[Opening Records for the exercise section]

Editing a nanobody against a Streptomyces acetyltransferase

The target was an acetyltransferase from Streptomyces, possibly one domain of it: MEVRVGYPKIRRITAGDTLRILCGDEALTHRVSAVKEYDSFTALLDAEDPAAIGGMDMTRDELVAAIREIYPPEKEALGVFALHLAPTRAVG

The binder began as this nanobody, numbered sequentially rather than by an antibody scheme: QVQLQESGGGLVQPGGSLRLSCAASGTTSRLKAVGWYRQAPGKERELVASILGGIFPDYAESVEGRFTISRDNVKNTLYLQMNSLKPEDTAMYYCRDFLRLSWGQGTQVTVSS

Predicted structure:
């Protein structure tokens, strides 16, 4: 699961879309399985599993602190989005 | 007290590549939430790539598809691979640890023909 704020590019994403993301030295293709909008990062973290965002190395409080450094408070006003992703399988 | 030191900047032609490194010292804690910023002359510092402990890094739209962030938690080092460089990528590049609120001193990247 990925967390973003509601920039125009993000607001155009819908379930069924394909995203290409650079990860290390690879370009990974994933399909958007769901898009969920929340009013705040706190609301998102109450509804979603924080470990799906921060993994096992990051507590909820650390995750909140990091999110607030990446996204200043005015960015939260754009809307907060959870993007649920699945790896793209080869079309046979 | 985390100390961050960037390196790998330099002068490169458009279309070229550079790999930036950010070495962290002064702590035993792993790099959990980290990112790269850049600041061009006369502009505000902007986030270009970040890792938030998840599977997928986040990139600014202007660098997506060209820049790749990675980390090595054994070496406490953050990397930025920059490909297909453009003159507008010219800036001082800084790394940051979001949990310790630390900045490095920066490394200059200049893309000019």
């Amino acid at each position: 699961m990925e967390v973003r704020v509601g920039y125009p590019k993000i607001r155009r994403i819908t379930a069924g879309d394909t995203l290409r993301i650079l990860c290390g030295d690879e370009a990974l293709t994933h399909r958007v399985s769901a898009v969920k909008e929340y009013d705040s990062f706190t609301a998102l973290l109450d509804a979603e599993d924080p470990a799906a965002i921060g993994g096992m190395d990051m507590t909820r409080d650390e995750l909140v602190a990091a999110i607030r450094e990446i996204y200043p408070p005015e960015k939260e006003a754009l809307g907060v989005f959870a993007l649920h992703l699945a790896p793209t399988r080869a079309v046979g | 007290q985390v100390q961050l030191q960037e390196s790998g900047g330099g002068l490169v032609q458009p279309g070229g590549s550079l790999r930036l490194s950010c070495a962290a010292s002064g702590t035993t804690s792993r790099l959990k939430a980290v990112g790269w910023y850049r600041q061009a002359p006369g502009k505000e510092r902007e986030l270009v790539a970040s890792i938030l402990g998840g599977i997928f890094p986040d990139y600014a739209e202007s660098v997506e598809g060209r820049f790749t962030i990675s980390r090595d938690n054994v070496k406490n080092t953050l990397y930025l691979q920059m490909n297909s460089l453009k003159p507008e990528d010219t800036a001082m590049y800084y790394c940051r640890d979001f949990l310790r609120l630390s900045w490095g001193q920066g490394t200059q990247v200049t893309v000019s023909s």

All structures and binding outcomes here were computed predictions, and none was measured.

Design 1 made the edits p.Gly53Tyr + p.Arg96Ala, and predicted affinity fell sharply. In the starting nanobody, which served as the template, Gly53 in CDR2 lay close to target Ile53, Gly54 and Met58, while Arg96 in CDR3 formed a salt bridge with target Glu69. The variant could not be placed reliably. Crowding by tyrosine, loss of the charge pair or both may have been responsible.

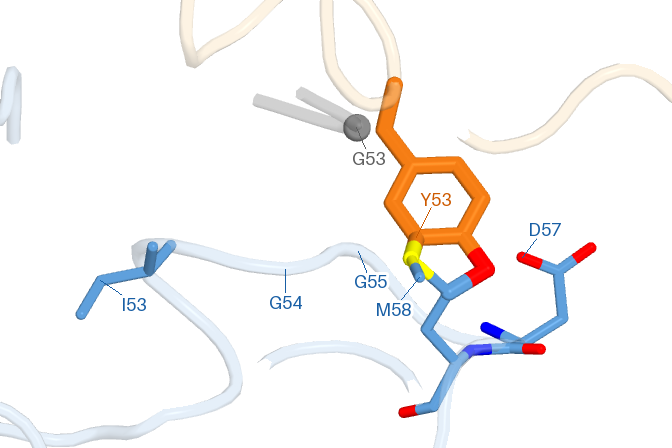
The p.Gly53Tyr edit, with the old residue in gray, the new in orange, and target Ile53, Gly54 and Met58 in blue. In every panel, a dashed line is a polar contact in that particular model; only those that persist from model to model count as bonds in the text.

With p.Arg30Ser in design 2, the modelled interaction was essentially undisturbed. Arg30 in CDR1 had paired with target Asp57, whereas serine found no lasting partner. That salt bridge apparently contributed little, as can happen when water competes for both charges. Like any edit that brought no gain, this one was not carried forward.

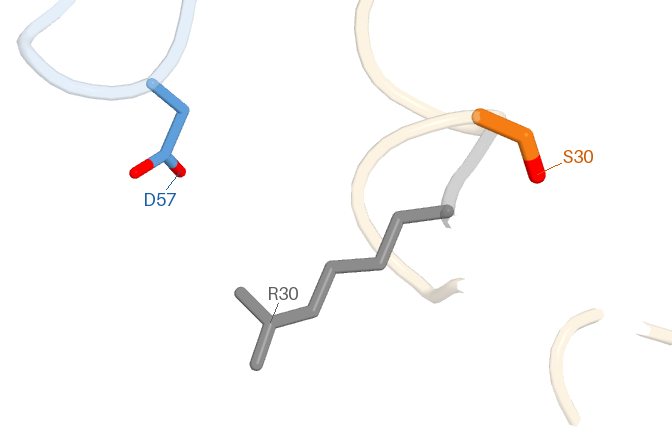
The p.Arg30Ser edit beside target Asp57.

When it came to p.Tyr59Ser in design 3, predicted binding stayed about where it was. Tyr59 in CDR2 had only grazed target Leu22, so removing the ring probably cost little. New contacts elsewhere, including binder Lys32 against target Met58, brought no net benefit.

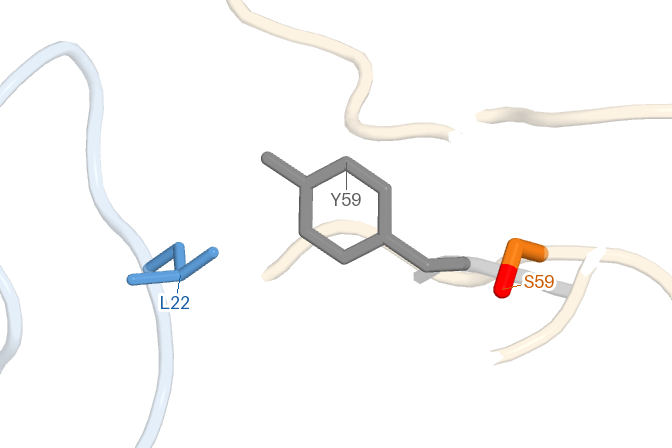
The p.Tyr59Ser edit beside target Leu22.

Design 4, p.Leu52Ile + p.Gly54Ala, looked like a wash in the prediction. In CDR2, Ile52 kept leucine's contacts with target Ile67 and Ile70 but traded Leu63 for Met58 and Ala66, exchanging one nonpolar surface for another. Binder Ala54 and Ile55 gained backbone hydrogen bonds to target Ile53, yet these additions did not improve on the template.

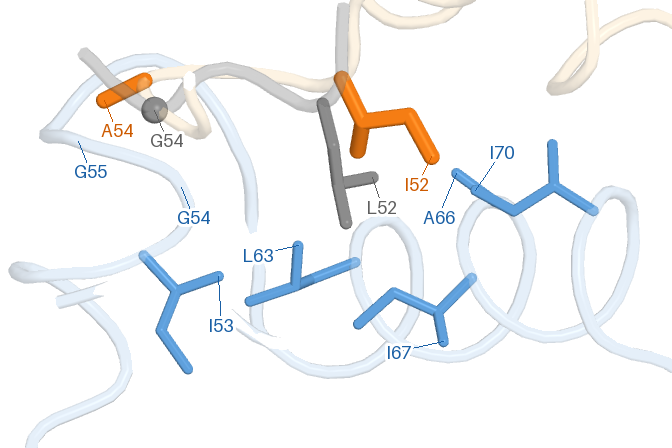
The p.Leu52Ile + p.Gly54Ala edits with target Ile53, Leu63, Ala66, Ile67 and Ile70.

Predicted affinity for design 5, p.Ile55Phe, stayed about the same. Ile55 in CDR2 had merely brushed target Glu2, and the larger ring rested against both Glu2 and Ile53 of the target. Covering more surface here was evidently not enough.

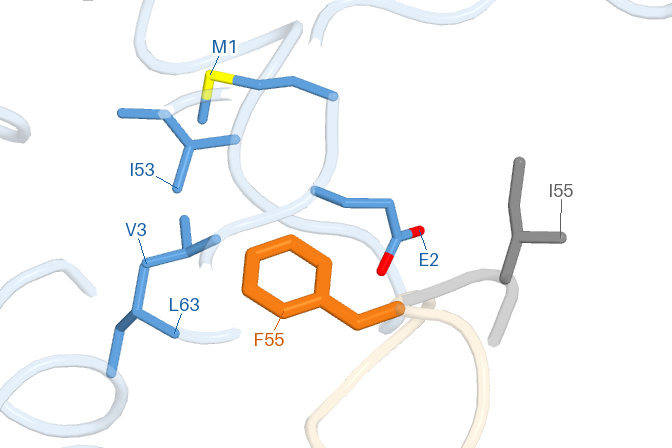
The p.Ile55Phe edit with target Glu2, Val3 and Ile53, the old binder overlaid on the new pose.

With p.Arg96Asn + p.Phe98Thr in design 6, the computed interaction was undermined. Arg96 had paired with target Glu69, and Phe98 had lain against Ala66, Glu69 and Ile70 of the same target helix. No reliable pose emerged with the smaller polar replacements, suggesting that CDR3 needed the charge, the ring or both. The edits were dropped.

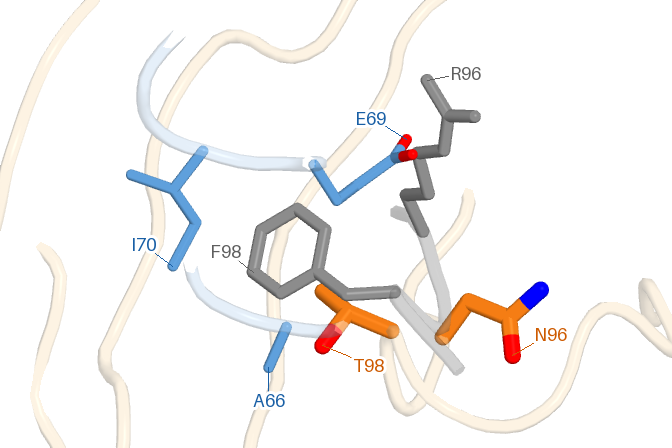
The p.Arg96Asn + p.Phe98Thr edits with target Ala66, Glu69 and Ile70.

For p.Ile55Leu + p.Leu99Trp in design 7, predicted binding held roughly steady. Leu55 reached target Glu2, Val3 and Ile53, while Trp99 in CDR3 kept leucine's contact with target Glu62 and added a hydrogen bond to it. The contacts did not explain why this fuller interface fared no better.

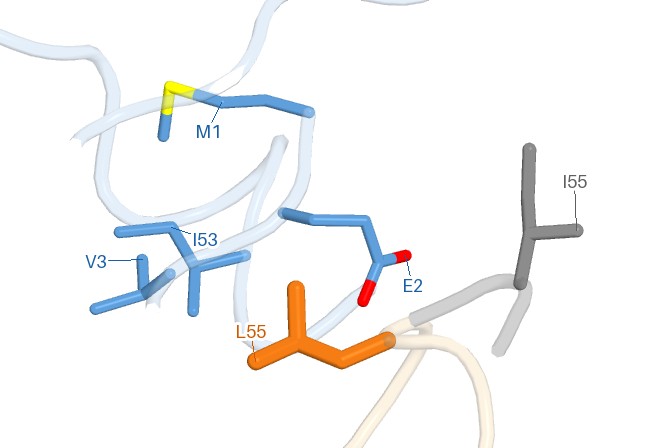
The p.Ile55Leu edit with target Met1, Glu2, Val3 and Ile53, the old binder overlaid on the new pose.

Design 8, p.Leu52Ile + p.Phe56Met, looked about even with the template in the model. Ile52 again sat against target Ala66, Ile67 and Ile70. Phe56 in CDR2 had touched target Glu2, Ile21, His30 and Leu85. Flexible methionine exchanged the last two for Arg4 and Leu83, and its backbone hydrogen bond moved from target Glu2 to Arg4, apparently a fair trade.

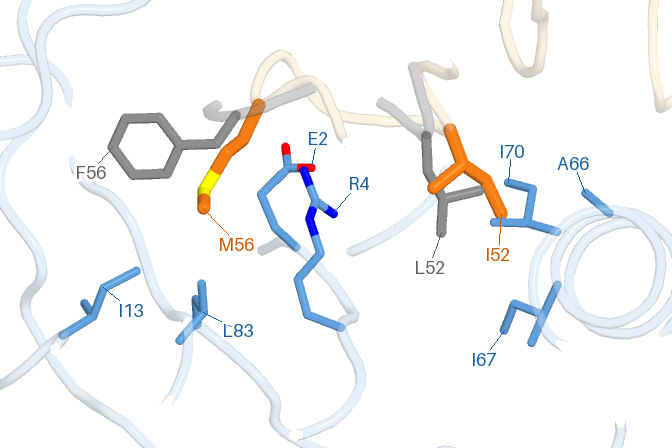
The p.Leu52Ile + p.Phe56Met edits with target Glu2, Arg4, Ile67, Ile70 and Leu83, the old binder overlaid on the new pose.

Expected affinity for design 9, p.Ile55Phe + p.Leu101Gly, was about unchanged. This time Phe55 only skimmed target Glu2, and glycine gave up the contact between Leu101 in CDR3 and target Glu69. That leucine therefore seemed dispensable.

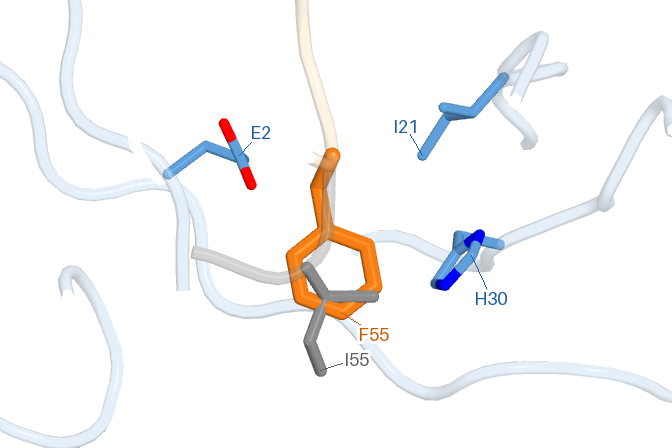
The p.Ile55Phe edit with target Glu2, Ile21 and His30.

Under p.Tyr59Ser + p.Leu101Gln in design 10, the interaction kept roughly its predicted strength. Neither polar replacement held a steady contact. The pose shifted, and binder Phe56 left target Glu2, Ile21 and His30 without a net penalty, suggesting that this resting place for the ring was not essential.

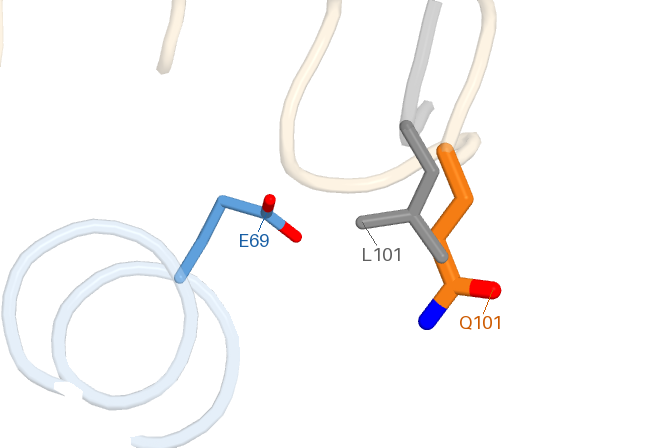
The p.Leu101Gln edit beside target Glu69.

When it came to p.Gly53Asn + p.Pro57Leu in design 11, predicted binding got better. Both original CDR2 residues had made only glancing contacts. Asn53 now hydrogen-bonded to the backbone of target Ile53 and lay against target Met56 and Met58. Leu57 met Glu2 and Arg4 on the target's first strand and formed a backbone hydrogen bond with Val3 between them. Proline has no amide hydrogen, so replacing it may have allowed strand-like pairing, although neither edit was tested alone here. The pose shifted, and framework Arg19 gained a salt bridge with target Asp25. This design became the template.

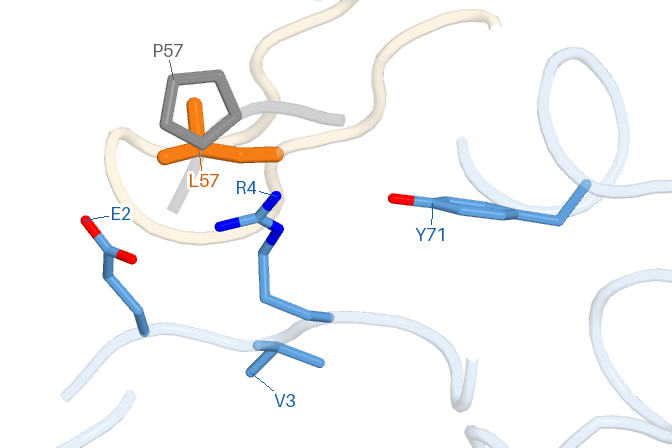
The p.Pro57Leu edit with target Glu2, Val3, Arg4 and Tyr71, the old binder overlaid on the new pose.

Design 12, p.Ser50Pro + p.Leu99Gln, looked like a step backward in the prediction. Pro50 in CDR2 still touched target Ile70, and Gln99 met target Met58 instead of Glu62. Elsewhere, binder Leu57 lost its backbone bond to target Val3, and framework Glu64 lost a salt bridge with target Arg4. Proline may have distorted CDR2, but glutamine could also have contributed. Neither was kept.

[Closing Records for the exercise section]

[Exercise prompt]
Among the records, find each line where the word "overlaid" occurs, and copy it.

[Expected answer]
The p.Ile55Phe edit with target Glu2, Val3 and Ile53, the old binder overlaid on the new pose.
The p.Ile55Leu edit with target Met1, Glu2, Val3 and Ile53, the old binder overlaid on the new pose.
The p.Leu52Ile + p.Phe56Met edits with target Glu2, Arg4, Ile67, Ile70 and Leu83, the old binder overlaid on the new pose.
The p.Pro57Leu edit with target Glu2, Val3, Arg4 and Tyr71, the old binder overlaid on the new pose.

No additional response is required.